Seperti halnya hari ini, banyak warga yang melakukan aktifitas menghabiskan waktu libur pekannya dengan bersepeda ataupun menggunakan kendaraan bermotor secara sendirian atau berkelompok kemudian menuju destinasi nongkrong tersebut.
Salah satu destinasi nongkrong warga itu diantaranya area Gedung Sate dan sekitarnya.

Dari sisi kedisiplinan warga masyarakat serta hubungannya dengan situasi yang masih dalam status belum aman dari Covid-19, masih sangat banyak warga yang masih tidak mengindahkan himbauan pemerintah dalam upaya mengurangi dampak penyebaran virus tersebut melakui kedisiplinan terhadap protokol kesehatan.
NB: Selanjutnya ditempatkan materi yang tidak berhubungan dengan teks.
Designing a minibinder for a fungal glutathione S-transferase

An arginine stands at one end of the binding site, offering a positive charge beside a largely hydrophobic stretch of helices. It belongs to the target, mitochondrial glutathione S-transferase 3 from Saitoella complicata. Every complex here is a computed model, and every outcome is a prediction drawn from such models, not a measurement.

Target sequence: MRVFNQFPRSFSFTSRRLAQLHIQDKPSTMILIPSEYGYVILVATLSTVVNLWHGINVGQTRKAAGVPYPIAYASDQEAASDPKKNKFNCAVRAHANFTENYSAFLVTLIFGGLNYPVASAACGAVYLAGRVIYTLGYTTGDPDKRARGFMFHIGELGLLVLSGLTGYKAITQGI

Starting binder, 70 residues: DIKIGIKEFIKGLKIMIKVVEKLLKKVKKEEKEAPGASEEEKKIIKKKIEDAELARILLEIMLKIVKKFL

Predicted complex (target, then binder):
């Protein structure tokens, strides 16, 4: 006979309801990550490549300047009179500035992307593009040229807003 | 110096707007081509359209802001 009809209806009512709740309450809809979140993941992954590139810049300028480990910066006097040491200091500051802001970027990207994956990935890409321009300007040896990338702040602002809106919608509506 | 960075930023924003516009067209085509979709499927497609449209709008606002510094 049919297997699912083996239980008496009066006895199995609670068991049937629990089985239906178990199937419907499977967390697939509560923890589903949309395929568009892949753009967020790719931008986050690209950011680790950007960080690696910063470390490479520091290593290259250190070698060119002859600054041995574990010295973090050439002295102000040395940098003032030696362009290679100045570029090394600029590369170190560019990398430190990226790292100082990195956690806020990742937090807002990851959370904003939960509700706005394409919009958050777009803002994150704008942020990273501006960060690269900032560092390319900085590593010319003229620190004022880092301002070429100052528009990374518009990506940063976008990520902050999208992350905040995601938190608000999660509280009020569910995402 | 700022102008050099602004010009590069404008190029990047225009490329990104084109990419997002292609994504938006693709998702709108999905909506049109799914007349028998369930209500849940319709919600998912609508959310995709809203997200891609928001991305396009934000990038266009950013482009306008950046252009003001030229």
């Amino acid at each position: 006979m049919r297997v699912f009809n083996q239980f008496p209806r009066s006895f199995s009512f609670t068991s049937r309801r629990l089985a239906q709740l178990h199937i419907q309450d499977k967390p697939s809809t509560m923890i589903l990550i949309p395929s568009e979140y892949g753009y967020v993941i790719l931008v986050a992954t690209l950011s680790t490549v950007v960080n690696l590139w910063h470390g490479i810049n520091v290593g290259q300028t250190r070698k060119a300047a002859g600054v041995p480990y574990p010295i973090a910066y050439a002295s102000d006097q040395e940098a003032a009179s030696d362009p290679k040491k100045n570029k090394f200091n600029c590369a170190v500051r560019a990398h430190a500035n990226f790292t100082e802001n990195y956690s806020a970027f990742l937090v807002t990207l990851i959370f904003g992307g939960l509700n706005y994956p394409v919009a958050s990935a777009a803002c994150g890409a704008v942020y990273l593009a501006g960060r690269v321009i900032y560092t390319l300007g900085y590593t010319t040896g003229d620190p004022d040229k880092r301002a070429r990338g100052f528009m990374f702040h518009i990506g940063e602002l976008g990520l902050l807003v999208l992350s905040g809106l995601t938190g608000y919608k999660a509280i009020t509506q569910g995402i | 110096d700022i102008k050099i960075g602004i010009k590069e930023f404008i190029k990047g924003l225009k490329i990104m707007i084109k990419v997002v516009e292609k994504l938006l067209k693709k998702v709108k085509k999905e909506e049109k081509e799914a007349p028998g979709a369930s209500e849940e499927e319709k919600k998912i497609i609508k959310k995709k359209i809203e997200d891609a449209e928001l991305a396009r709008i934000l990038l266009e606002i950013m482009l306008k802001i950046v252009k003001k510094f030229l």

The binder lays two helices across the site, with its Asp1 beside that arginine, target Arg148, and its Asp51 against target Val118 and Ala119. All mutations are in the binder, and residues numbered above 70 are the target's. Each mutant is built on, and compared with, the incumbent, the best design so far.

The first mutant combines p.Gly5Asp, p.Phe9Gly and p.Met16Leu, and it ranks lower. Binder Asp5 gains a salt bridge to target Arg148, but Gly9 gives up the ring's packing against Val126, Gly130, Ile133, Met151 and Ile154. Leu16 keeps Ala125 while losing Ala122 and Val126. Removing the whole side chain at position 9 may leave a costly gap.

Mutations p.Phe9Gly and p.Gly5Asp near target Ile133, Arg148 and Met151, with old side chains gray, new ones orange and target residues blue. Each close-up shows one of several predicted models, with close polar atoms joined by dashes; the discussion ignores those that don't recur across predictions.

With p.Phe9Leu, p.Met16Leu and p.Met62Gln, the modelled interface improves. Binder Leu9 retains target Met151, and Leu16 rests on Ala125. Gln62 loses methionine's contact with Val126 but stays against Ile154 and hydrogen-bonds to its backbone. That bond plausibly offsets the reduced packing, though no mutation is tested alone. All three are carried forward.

Tidak sedikit masyarakat yang tidak taat terhadap penggunaan masker, menjaga jarak dan tentunya membawa hand sanitizer.
Hal ini menjadi perhatian khusus bagi Aktivis Peduli Lingkungan Jawa Barat (PELIJA). Kenyataan tersebut mendorong para aktivis Pelija untuk melakukan sosialisasi dan edukasi Protokol Kesehatan termasuk pembagian masker dan hand sanitizer.

Mereka melakukan kegiatannya tepat di area Gedung Sate. Tidak hanya itu para aktivispun memberikan masker dan hand sanitizer secara cuma-cuma kepada warga masyarakat yang ada di sekitar lokasi kegiatan (26/7).
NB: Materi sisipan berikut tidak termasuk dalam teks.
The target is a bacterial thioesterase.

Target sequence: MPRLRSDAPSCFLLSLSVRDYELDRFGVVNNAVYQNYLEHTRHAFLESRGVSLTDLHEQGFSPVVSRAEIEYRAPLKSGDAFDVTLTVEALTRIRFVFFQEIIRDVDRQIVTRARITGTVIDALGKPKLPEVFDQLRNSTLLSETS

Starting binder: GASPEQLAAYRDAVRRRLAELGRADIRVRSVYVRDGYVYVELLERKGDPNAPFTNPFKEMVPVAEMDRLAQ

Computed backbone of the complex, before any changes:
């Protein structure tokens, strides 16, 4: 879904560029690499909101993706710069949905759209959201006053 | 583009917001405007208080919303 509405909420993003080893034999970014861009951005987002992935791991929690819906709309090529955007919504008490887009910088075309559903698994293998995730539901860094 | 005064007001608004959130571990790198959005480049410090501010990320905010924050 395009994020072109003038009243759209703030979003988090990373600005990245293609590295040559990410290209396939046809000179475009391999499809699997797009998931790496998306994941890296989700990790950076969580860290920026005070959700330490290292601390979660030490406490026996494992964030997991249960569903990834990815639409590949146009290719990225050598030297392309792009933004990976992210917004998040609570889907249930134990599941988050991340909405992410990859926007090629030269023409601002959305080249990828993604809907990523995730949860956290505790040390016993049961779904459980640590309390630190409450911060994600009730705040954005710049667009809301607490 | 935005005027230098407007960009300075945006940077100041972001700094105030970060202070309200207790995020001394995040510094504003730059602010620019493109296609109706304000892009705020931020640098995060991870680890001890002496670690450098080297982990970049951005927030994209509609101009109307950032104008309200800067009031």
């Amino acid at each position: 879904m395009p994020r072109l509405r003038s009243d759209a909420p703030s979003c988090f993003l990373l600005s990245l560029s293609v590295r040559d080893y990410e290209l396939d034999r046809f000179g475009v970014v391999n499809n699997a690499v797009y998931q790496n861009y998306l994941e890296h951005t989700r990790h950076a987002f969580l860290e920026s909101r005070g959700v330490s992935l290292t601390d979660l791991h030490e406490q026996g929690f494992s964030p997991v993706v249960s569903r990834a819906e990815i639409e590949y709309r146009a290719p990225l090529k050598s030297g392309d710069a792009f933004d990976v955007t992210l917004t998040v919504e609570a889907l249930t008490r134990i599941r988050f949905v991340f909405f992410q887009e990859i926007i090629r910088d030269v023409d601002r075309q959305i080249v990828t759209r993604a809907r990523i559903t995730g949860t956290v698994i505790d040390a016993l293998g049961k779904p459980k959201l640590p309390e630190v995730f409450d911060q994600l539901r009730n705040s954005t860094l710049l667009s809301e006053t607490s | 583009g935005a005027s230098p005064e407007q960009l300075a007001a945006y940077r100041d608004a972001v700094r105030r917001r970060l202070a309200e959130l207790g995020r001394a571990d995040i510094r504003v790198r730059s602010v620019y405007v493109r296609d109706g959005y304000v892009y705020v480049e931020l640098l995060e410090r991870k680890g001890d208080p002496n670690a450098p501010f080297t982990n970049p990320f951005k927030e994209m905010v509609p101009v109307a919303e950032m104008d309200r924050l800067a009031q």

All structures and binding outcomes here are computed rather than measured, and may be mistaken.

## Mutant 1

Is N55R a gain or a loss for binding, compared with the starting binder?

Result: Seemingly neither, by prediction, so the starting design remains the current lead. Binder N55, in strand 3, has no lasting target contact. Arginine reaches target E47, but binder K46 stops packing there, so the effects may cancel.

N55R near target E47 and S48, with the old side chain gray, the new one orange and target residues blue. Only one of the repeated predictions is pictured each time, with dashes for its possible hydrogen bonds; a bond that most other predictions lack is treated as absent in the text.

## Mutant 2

Uum Syarif Usman, Direktur SDM dan litbang
Pelija mengatakan bahwa masyarakat harus terus diedukasi melalui sosialisasi tentang kondisi yang sebenarnya, bahwa keadaan sekarang masih dalam masa pandemi.
Hal ini nampak dari jumlah kasus Covid-19 yang hadir. Selanjutnya masyarakatpun harus dibangun optimisme dengan senantiasa menjaga imunitas tubuh melalui masukan makanan bergizi dan berolah raga serta menjaga suasana hati untuk riang gembira dan bahagia. Selain itu masyarakat kita ajak tetap berada dalam suasana hari-hari yang tenang dengan tetap waspada.
Dirinya pun meminta agar aparat pemerintah terutama gugus tugas covid 19 harus mendisiplinkan diri juga jangan merasa cukup hanya dengan selebaran, spanduk, statement di media, selain memberikan contoh mereka harus rajin menghimbau diberbagai kesempatan termasuk disaat mereka seperti sekarang ini, ungkap Uum.
Regulasi penegakan aturan dengan pemberian sangsi yang digulirkan pemerintah, Uum mengatakan penegakan aturan idealnya harus persuasif sambil menunggu penyesuaian Adaptasi Kebiasaan Baru yang dilakukan masyarakat dan yang terpenting juga diharapkan pemerintah terus mensupport kebutuhan berupa bantuan yang memadai terutama bagi golongan masyarakat tertentu.
Semoga dengan banyaknya aktivis yang melakukan gerakan seperti ini akan mendorog percepatan pembangungan upaya peningkatan kesadaran warga masyarakat terhadap pentingnya gerakan pakai masker, jaga jarak dan gerakan CTPS.